__EXERCISE PROMPT__.
Return exactly the lines of the entries that start at the line containing "## Candidate 1: heavy G56V" and continue to the last line. Omit the pictures.

__MATERIAL FOR THE TASK__.
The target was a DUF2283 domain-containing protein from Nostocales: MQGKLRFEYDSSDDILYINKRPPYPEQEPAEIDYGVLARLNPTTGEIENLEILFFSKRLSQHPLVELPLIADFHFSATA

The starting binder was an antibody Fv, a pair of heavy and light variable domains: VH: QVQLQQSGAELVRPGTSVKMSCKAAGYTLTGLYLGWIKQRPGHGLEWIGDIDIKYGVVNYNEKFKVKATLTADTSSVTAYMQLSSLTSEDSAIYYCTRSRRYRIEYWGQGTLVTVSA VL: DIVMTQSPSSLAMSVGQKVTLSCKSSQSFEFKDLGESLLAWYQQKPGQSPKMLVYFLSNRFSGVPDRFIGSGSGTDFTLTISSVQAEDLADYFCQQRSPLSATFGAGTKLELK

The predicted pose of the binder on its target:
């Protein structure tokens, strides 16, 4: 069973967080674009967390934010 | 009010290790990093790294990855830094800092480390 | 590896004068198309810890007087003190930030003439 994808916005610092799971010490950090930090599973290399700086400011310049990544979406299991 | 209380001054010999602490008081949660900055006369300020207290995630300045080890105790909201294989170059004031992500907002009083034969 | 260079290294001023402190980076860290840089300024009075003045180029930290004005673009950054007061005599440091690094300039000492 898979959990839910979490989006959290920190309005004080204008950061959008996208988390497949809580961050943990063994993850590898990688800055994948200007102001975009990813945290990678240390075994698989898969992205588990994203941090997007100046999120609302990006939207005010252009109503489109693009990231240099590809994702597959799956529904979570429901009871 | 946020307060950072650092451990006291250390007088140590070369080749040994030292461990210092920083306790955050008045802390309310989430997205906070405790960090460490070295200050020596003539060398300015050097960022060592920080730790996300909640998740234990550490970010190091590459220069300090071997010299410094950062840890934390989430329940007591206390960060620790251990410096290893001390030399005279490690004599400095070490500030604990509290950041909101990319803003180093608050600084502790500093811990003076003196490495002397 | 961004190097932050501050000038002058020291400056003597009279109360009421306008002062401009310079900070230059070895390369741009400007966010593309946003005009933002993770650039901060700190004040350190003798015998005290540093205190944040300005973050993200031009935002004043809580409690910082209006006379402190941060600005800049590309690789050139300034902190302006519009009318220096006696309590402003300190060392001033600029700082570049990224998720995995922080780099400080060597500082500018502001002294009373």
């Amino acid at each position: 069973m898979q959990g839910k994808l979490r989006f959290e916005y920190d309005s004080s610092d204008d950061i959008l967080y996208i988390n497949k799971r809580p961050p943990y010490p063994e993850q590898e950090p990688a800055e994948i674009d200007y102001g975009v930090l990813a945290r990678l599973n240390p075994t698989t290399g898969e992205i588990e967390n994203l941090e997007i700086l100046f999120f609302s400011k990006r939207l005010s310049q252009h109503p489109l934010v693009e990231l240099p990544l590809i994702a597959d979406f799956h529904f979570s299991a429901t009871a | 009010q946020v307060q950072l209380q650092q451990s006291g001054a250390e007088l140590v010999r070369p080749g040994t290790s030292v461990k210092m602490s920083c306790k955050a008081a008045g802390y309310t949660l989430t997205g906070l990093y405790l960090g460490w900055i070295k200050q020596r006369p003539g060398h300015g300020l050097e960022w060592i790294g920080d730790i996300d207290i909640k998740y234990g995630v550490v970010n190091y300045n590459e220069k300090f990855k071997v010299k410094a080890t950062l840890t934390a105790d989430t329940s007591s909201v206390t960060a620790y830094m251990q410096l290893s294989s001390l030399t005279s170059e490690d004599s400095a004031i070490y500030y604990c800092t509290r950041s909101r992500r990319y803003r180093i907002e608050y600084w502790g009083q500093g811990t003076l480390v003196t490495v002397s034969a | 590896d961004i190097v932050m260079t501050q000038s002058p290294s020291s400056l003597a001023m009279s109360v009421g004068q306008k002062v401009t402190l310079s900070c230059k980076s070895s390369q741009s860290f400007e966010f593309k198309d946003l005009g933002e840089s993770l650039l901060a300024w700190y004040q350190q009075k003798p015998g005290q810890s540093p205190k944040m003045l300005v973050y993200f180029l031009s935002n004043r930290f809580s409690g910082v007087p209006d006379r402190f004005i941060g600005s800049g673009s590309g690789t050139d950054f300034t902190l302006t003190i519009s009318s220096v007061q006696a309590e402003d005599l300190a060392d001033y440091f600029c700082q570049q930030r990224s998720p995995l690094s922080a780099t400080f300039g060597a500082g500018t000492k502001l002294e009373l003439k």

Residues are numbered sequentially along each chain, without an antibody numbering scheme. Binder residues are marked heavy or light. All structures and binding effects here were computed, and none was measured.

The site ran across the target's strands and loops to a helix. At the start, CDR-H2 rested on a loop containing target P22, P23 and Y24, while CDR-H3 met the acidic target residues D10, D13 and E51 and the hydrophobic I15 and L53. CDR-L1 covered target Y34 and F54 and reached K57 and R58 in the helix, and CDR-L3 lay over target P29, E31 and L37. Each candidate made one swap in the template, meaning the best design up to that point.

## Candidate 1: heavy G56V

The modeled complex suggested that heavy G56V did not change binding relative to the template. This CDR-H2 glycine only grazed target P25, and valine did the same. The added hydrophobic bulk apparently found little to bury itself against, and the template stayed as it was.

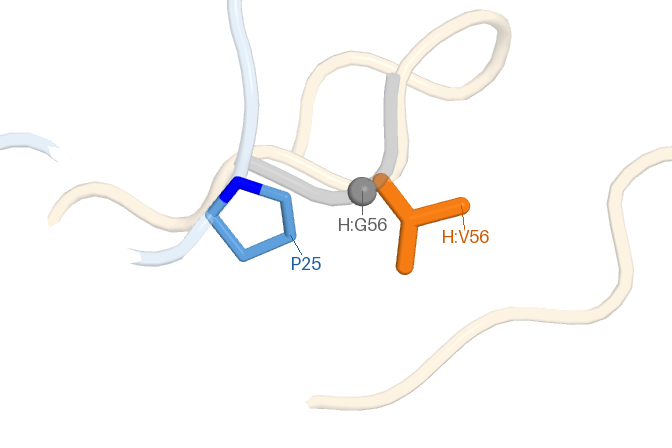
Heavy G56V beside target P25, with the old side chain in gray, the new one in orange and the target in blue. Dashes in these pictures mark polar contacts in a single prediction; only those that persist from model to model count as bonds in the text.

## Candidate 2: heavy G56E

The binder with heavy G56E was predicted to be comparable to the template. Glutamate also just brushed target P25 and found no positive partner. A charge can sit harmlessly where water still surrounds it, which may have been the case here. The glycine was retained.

__SOLVED PROBLEM__.
## Candidate 1: heavy G56V

The modeled complex suggested that heavy G56V did not change binding relative to the template. This CDR-H2 glycine only grazed target P25, and valine did the same. The added hydrophobic bulk apparently found little to bury itself against, and the template stayed as it was.

Heavy G56V beside target P25, with the old side chain in gray, the new one in orange and the target in blue. Dashes in these pictures mark polar contacts in a single prediction; only those that persist from model to model count as bonds in the text.

## Candidate 2: heavy G56E

The binder with heavy G56E was predicted to be comparable to the template. Glutamate also just brushed target P25 and found no positive partner. A charge can sit harmlessly where water still surrounds it, which may have been the case here. The glycine was retained.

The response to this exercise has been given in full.